Cette décision montre ce qu’est le vrai désintéressement. Le don tel que nous le pratiquons peut susciter deux difficultés: celle de la réciprocité et celle de la supériorité. La difficulté de la réciprocité nous l’entendons souvent dans les familles. «J’ai consacré une partie de ma vie à m’occuper de mes enfants ou de mes parents et je n’ai rien reçu en échange.» La personne qui dit cela n’a pas compris la nature profonde du don. Celui-ci est gratuit. Il ne demande aucune contrepartie.
La deuxième difficulté est le risque de supériorité. La main qui donne peut se situer au-dessus de la main qui reçoit. Je l’ai vécu au travers de l’aide au développement. Celle-ci, qui était donnée sans intérêt, marquait, malgré tout, la supériorité du donneur sur le receveur sauf si le donneur s’engageait réellement aux côtés du receveur dans la durée.

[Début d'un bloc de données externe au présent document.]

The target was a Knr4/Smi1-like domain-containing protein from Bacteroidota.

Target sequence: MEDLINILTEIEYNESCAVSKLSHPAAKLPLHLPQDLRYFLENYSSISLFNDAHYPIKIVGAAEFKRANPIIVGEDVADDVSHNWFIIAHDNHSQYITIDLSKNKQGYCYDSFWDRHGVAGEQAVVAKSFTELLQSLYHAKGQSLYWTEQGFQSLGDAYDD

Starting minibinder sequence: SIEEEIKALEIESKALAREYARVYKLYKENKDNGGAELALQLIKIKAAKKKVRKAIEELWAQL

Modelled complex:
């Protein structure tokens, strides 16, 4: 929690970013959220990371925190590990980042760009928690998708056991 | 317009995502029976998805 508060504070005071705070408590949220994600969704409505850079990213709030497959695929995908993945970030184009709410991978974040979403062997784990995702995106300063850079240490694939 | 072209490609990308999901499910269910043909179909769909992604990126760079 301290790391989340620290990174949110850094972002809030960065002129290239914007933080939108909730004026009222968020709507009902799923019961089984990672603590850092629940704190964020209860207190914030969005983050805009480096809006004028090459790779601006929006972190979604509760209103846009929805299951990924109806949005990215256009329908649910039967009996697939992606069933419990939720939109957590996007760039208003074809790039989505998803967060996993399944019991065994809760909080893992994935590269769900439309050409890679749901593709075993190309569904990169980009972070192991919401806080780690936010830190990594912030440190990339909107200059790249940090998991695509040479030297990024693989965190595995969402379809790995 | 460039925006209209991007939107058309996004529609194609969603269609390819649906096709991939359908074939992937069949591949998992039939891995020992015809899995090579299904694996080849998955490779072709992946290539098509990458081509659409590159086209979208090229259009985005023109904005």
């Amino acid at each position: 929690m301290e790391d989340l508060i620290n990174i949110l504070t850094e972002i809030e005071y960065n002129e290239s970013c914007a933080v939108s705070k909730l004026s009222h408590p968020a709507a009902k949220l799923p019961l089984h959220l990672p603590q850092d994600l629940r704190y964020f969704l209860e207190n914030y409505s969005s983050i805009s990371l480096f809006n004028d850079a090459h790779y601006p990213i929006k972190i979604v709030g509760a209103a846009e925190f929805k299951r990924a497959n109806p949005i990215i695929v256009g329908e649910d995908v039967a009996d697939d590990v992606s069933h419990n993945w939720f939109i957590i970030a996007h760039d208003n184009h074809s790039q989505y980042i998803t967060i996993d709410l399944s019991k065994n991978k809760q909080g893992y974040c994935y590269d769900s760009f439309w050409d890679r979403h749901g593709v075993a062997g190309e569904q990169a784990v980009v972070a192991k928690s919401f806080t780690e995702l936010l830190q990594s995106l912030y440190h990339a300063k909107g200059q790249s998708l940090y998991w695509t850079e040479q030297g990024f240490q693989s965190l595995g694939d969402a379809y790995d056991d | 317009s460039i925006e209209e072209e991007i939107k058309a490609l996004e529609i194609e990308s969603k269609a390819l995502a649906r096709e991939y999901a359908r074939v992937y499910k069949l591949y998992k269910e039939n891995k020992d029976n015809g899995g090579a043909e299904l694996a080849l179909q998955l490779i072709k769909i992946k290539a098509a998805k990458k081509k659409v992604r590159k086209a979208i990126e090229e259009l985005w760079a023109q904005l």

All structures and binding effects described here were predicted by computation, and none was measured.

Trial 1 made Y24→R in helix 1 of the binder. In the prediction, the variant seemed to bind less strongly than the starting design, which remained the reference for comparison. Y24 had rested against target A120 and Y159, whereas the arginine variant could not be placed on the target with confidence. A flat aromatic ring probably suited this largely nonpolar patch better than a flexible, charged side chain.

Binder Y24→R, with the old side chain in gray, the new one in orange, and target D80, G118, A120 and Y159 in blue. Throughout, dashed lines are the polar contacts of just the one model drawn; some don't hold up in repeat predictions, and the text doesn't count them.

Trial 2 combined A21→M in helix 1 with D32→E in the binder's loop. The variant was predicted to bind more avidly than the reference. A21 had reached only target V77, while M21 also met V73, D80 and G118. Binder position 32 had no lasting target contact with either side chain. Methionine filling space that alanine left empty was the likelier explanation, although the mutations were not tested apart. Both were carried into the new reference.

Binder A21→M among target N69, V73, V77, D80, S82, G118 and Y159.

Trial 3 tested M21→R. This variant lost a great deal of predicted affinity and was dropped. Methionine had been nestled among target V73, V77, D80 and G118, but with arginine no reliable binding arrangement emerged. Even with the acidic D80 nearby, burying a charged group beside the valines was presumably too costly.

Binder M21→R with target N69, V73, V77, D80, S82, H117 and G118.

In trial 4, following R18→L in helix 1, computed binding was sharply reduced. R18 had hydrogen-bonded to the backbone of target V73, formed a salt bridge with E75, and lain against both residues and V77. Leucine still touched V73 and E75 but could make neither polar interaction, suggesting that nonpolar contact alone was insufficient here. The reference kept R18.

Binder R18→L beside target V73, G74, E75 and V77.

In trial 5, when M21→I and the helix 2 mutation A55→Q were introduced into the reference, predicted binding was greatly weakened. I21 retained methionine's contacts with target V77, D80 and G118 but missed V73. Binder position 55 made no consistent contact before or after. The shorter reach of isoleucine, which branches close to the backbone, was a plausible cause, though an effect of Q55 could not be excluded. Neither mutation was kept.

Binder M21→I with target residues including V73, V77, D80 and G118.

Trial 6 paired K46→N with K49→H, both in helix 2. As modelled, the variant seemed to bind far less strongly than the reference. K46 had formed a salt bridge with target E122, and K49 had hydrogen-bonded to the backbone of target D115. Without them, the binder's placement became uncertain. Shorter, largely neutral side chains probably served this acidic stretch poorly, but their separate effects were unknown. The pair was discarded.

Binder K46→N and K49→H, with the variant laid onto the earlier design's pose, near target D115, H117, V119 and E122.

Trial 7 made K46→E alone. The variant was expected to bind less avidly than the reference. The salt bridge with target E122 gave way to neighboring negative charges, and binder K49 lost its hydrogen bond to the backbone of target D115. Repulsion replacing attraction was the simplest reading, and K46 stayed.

En déléguant les décisions sur la distribution de sa fortune, Mme Engelhorn a évité ces deux écueils. Désormais ex-millionnaire, elle recherche un emploi pour rejoindre les 99% de personnes qui travaillent et paient leurs impôts. Son témoignage n’en est que plus lumineux, tant il est vrai que le travail est la seule source de valeur ajoutée de nos sociétés.